No campo psicológico o
amadurecimento cerebral permite o desenvolvimento da cognição pela abstração e
hipotetização, possibilitando a construção de argumentação e a elaboração de
propostas, ponto de apoio para a educação pela pesquisa como estratégia para o
desenvolvimento de potencialidades e competências humanas. È importante
ressaltar que o adolescente busca latentemente de forma consciente ou
inconsciente contribuir para melhoria das condições de vida e por isso há
crises entre as gerações, pois tendem a criticar veementemente as construções
anteriores e questionar a validade, importância e abrangência das postulações
sócio-culturais das gerações que lhes precedem.

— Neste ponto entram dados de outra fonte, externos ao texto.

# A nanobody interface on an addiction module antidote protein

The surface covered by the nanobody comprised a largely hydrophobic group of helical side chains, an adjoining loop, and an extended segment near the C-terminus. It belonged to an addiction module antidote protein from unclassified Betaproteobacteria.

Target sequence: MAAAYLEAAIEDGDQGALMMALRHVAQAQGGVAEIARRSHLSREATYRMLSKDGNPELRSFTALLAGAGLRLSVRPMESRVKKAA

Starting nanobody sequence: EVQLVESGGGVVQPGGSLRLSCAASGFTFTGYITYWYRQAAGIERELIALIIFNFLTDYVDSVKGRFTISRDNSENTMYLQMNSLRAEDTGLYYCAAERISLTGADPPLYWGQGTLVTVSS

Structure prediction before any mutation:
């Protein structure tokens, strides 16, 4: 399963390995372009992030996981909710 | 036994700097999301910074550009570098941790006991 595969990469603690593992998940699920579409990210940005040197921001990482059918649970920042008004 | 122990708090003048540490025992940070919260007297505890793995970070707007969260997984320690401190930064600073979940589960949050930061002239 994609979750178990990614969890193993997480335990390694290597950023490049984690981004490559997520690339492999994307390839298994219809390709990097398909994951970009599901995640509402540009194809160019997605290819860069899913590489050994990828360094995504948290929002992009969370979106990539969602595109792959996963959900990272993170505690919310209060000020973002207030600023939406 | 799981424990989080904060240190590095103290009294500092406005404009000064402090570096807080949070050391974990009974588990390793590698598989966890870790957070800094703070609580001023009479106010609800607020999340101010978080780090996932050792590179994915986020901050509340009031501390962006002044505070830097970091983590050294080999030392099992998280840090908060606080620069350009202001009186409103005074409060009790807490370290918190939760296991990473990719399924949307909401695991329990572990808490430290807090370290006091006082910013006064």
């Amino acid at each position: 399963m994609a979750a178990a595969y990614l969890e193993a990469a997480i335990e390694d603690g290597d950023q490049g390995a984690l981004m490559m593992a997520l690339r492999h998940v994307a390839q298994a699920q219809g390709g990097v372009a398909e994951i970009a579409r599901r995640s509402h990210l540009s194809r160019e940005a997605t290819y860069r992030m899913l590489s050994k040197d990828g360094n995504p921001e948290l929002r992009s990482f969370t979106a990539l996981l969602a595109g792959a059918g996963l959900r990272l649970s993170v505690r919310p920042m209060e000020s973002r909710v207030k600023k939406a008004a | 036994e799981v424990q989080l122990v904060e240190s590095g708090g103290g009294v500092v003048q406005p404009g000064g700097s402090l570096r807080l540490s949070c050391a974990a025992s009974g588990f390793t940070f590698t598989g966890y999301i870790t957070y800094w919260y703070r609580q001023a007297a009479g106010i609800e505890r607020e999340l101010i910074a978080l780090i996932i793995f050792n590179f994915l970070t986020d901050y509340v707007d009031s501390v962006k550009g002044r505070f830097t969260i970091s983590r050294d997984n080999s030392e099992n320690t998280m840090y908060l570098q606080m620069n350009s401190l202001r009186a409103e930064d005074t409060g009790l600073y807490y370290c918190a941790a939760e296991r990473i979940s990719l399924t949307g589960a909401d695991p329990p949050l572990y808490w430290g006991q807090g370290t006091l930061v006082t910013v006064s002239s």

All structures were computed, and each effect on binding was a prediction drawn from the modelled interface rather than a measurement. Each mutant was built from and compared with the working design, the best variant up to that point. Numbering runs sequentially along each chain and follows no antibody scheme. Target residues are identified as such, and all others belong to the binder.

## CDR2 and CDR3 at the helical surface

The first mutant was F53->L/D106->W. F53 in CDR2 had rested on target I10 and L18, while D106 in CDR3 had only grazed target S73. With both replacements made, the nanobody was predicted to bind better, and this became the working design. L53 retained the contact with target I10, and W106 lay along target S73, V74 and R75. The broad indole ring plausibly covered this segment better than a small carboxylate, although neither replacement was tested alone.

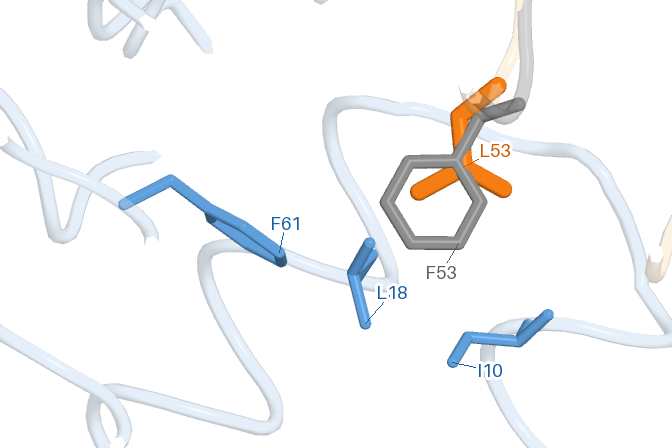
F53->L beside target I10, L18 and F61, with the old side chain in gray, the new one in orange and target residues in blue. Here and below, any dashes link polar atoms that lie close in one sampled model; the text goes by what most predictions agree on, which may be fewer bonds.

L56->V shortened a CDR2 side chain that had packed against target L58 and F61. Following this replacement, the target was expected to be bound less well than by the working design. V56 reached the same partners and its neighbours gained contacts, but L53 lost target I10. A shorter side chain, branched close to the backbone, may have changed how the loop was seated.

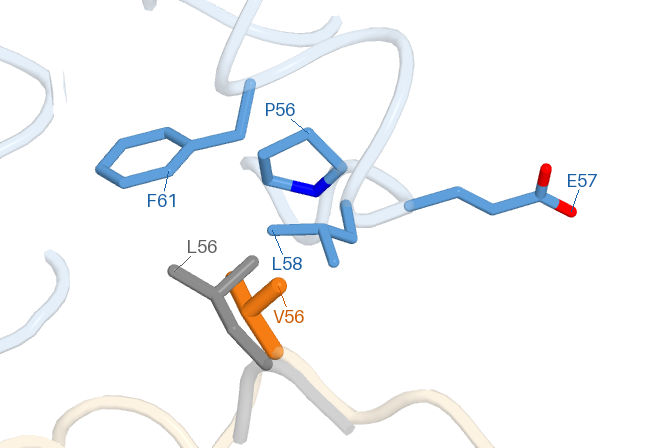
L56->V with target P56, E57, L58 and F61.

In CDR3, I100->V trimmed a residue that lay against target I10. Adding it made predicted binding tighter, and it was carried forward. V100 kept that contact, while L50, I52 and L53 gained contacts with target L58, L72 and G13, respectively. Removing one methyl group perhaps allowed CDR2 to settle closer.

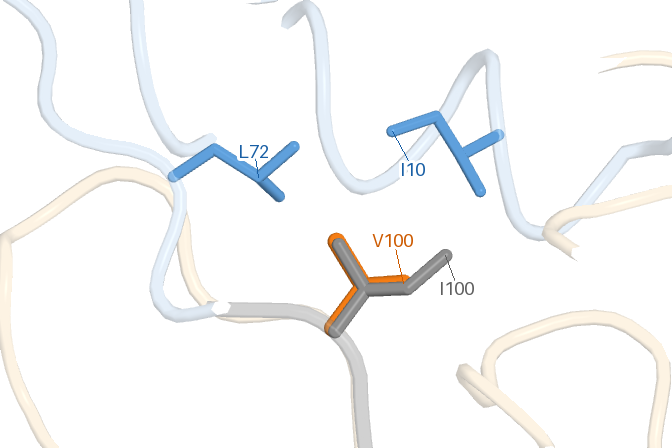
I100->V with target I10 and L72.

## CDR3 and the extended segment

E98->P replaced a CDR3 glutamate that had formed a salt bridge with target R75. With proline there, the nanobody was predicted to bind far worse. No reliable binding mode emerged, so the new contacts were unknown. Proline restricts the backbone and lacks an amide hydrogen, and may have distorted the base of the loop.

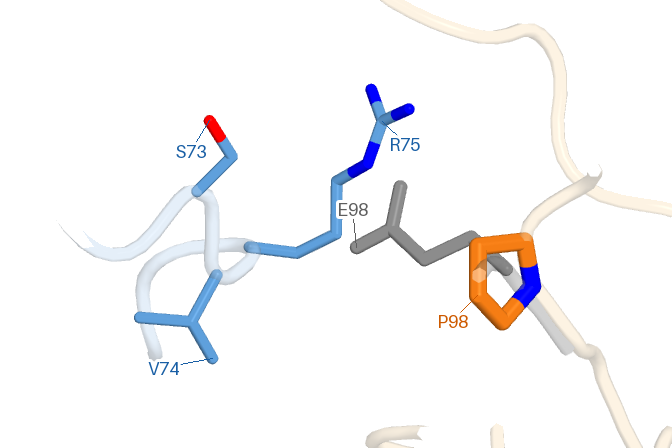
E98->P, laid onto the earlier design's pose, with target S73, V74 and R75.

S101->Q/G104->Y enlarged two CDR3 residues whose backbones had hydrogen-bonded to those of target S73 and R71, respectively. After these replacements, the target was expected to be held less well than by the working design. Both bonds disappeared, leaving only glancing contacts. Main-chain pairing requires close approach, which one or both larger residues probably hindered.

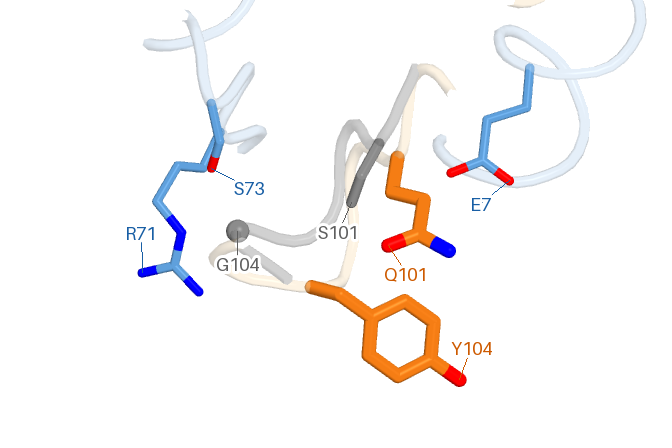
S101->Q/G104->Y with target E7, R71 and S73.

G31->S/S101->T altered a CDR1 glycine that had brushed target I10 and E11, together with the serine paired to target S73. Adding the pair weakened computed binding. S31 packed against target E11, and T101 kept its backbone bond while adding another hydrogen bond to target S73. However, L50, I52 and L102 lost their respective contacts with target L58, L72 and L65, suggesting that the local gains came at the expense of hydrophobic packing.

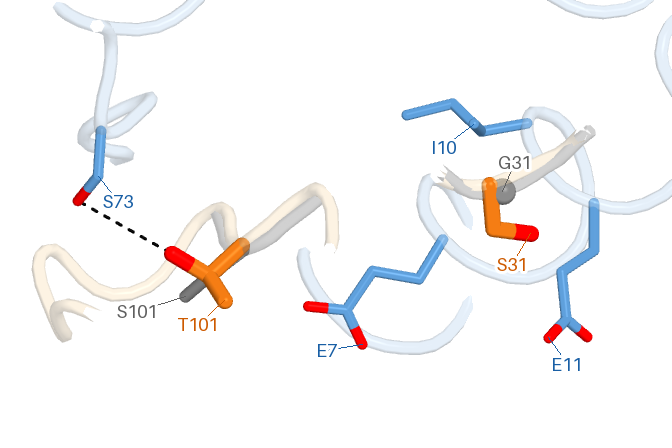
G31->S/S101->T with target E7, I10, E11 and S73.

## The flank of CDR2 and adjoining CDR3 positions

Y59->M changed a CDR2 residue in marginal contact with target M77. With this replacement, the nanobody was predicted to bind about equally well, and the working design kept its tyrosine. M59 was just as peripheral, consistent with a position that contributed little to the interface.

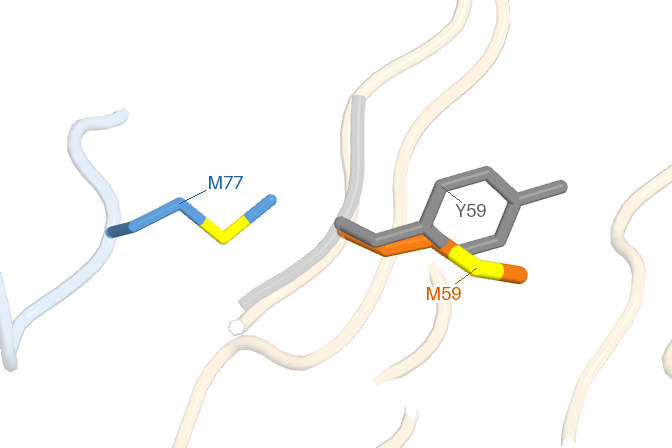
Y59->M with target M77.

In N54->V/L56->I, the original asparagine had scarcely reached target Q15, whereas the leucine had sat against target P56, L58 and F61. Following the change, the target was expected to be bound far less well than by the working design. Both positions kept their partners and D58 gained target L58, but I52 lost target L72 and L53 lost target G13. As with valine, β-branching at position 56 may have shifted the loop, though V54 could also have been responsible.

No campo espiritual há uma busca interior, da auto-realização, da busca
do próprio eu. Geralmente, nesta fase há, também, busca pela identidade
religiosa que nem sempre está ligada a opção da família, em face de
transgressão natural a esta fase etária e, ainda, pelo interesse ao
desconhecido, pela necessidade do descortinar os mistérios ocultos. Por isso,
alguns adolescentes chegam a se envolver com práticas religiosas e seitas
obscuras.
O que é necessário entender no comportamento adolescente no pentagrama de
sua existência é que a rebeldia faz parte da natureza, ela conforma a própria
independência e autonomia intelectual. Portanto, o que o jovem adolescente precisa
é de liberdade, porém parametrizada por limites, pois a vida em sociedade é
precedida em regras sociais, algumas empíricas e outras racionalizadas na forma
da legislação do código civil. O importante é destacar a dualidade e os
antagonismos existentes em qualquer via, pois devemos lembrar que a gente
constrói a própria estrada depois ela se torna nosso caminho. Somos resultado
de nossas próprias ações e tudo que fizermos na teia de nossas relações
interpessoais interfere de nossas próprias vidas.